Your objective: Exactly the lines below, starting with the one containing "Q: What follows" and going on through the one containing "Folding the sequences", must be reproduced, both ends included, and no pictures with them.

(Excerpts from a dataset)
[Start of Attachment]

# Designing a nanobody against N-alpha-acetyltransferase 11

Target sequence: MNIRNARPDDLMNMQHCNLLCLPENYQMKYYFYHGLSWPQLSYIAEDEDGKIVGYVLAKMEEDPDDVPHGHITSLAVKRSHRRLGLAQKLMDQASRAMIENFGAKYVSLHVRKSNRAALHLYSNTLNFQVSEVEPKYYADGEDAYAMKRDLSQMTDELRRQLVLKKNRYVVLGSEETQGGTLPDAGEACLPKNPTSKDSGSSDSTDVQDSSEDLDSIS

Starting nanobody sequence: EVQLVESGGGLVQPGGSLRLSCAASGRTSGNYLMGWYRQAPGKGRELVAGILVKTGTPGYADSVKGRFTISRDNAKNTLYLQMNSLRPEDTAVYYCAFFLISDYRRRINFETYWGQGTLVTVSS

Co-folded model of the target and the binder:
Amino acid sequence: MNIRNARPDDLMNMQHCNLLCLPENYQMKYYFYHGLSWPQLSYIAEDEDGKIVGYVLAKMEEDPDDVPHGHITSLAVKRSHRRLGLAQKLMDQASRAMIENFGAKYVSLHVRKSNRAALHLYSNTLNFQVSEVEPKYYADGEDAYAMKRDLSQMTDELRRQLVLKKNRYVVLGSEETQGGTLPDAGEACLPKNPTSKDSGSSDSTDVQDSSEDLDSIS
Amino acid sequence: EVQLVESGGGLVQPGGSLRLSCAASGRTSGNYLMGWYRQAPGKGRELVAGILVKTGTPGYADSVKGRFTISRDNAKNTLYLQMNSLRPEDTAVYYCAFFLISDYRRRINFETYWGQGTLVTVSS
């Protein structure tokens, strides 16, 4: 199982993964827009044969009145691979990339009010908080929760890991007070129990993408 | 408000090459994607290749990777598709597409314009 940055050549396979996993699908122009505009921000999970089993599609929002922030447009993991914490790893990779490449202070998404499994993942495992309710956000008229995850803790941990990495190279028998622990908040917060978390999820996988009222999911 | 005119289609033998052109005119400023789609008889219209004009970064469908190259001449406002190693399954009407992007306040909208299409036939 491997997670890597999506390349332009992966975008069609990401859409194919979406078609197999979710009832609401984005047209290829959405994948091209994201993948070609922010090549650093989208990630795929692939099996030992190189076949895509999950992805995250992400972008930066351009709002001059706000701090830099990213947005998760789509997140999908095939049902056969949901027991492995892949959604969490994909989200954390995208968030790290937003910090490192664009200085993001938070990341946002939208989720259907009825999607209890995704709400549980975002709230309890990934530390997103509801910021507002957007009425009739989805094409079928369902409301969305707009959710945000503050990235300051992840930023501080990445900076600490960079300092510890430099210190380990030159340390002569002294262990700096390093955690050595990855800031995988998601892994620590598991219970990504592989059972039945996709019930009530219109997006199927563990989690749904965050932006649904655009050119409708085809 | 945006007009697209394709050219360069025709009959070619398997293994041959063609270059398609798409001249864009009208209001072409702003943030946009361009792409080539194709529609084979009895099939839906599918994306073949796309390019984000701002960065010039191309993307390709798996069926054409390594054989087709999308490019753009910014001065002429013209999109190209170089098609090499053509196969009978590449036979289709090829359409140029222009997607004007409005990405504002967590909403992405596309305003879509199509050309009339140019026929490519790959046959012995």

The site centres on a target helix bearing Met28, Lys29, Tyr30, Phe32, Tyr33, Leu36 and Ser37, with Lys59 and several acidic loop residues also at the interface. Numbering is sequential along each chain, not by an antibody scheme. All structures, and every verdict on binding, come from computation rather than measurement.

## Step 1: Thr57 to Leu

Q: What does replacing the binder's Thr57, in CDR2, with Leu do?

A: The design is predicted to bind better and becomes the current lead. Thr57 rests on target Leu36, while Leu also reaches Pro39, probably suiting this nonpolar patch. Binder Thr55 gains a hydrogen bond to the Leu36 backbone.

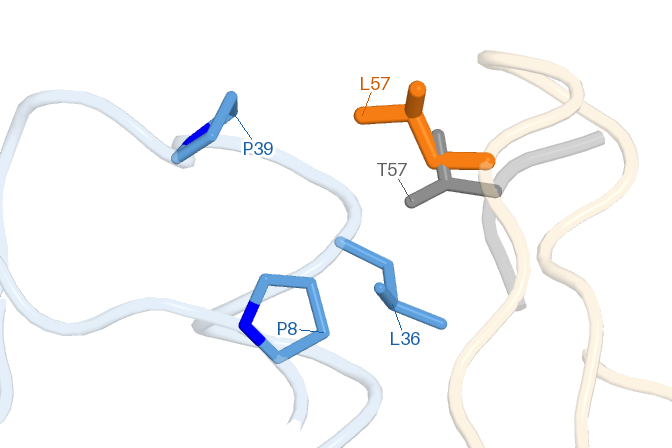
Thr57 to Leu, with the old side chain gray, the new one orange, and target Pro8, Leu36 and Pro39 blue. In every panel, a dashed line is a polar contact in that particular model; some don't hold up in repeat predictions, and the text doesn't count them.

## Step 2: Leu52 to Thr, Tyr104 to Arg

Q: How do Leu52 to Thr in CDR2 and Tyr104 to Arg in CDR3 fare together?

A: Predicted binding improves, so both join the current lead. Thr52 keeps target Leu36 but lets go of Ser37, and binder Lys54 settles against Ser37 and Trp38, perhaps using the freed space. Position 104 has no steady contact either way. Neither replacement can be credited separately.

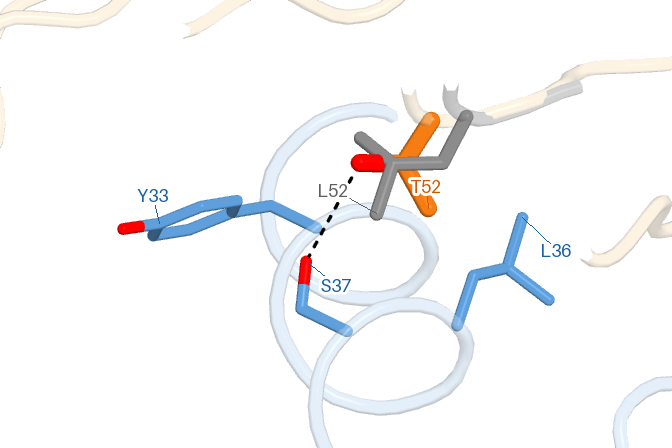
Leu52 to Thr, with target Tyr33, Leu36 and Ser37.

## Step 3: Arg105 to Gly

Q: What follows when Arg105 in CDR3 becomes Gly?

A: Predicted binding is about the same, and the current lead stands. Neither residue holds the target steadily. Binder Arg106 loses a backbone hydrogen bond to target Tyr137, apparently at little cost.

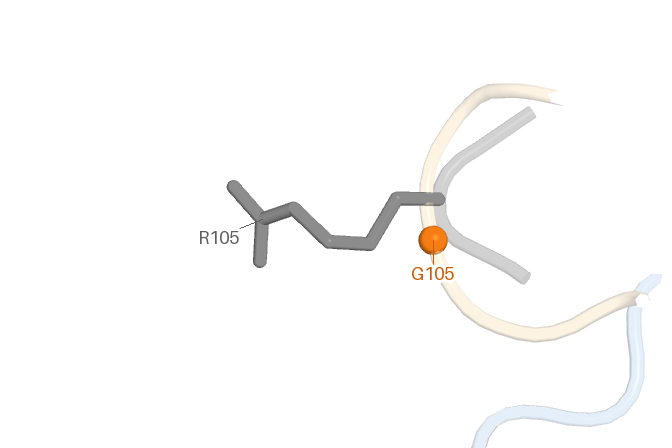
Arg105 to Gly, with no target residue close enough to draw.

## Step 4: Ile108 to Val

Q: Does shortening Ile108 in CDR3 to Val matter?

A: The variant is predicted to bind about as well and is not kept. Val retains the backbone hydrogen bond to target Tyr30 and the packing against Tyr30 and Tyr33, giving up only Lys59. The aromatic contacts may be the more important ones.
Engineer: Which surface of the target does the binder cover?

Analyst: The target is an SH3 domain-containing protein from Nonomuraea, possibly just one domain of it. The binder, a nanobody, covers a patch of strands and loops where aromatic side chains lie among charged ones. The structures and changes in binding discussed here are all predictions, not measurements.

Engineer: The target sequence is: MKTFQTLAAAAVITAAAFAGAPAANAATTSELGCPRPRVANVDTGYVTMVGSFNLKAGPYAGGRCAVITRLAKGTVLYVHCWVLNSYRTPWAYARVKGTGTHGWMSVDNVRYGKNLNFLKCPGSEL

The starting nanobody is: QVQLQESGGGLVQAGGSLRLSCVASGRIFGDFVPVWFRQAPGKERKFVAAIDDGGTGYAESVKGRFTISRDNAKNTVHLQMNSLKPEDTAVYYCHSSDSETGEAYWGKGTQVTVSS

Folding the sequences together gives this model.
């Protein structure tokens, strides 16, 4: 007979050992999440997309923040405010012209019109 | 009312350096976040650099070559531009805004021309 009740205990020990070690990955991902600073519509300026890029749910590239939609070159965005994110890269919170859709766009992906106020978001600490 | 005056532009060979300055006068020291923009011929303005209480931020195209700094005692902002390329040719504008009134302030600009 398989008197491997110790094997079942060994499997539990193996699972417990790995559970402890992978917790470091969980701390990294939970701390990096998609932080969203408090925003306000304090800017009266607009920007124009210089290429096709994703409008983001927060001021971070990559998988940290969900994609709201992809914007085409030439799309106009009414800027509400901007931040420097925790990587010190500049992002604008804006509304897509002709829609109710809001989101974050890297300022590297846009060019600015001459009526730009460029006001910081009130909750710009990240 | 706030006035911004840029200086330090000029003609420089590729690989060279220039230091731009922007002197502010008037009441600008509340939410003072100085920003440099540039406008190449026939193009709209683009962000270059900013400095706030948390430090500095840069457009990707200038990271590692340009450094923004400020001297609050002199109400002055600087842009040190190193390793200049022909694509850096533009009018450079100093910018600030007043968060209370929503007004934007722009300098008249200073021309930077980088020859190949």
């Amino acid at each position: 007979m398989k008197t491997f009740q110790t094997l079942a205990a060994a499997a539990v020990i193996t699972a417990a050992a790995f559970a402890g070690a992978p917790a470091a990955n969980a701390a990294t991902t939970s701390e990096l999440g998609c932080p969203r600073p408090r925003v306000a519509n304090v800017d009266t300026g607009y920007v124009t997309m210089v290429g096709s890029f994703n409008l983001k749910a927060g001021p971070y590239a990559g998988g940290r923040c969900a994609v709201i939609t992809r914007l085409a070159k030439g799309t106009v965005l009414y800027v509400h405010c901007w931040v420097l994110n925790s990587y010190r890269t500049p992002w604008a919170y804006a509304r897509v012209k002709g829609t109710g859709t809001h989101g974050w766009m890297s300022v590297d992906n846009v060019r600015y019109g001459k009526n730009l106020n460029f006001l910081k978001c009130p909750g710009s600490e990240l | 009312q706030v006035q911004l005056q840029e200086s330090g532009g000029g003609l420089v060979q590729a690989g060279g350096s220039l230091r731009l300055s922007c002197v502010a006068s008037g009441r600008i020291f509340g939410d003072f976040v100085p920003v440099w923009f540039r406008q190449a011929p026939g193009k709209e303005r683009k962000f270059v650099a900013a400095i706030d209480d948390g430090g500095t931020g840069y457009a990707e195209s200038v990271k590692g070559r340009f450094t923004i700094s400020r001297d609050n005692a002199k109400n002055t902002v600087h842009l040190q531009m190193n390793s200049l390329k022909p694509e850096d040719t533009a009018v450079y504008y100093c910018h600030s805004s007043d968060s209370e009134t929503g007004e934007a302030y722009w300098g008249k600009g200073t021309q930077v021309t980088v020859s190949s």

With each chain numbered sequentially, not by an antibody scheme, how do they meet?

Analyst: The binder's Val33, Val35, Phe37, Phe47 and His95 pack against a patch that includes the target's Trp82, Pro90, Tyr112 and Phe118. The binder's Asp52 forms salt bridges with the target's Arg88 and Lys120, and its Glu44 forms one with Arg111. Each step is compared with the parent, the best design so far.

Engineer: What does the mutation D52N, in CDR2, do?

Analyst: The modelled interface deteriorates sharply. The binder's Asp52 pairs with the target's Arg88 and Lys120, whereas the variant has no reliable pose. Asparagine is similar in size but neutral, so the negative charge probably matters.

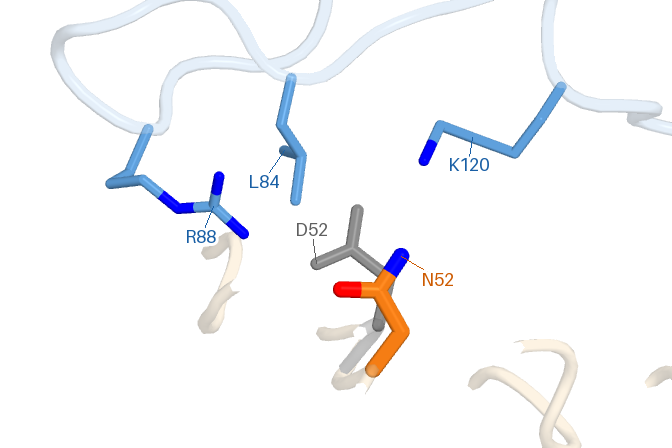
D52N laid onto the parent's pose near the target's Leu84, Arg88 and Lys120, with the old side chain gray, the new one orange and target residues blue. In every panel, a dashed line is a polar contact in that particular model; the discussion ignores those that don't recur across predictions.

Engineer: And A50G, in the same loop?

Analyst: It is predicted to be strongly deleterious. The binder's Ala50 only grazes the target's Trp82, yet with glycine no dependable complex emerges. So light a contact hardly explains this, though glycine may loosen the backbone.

[End of Attachment]

Response to the task:
Q: What follows when Arg105 in CDR3 becomes Gly?

A: Predicted binding is about the same, and the current lead stands. Neither residue holds the target steadily. Binder Arg106 loses a backbone hydrogen bond to target Tyr137, apparently at little cost.

Arg105 to Gly, with no target residue close enough to draw.

## Step 4: Ile108 to Val

Q: Does shortening Ile108 in CDR3 to Val matter?

A: The variant is predicted to bind about as well and is not kept. Val retains the backbone hydrogen bond to target Tyr30 and the packing against Tyr30 and Tyr33, giving up only Lys59. The aromatic contacts may be the more important ones.
Engineer: Which surface of the target does the binder cover?

Analyst: The target is an SH3 domain-containing protein from Nonomuraea, possibly just one domain of it. The binder, a nanobody, covers a patch of strands and loops where aromatic side chains lie among charged ones. The structures and changes in binding discussed here are all predictions, not measurements.

Engineer: The target sequence is: MKTFQTLAAAAVITAAAFAGAPAANAATTSELGCPRPRVANVDTGYVTMVGSFNLKAGPYAGGRCAVITRLAKGTVLYVHCWVLNSYRTPWAYARVKGTGTHGWMSVDNVRYGKNLNFLKCPGSEL

The starting nanobody is: QVQLQESGGGLVQAGGSLRLSCVASGRIFGDFVPVWFRQAPGKERKFVAAIDDGGTGYAESVKGRFTISRDNAKNTVHLQMNSLKPEDTAVYYCHSSDSETGEAYWGKGTQVTVSS

Folding the sequences together gives this model.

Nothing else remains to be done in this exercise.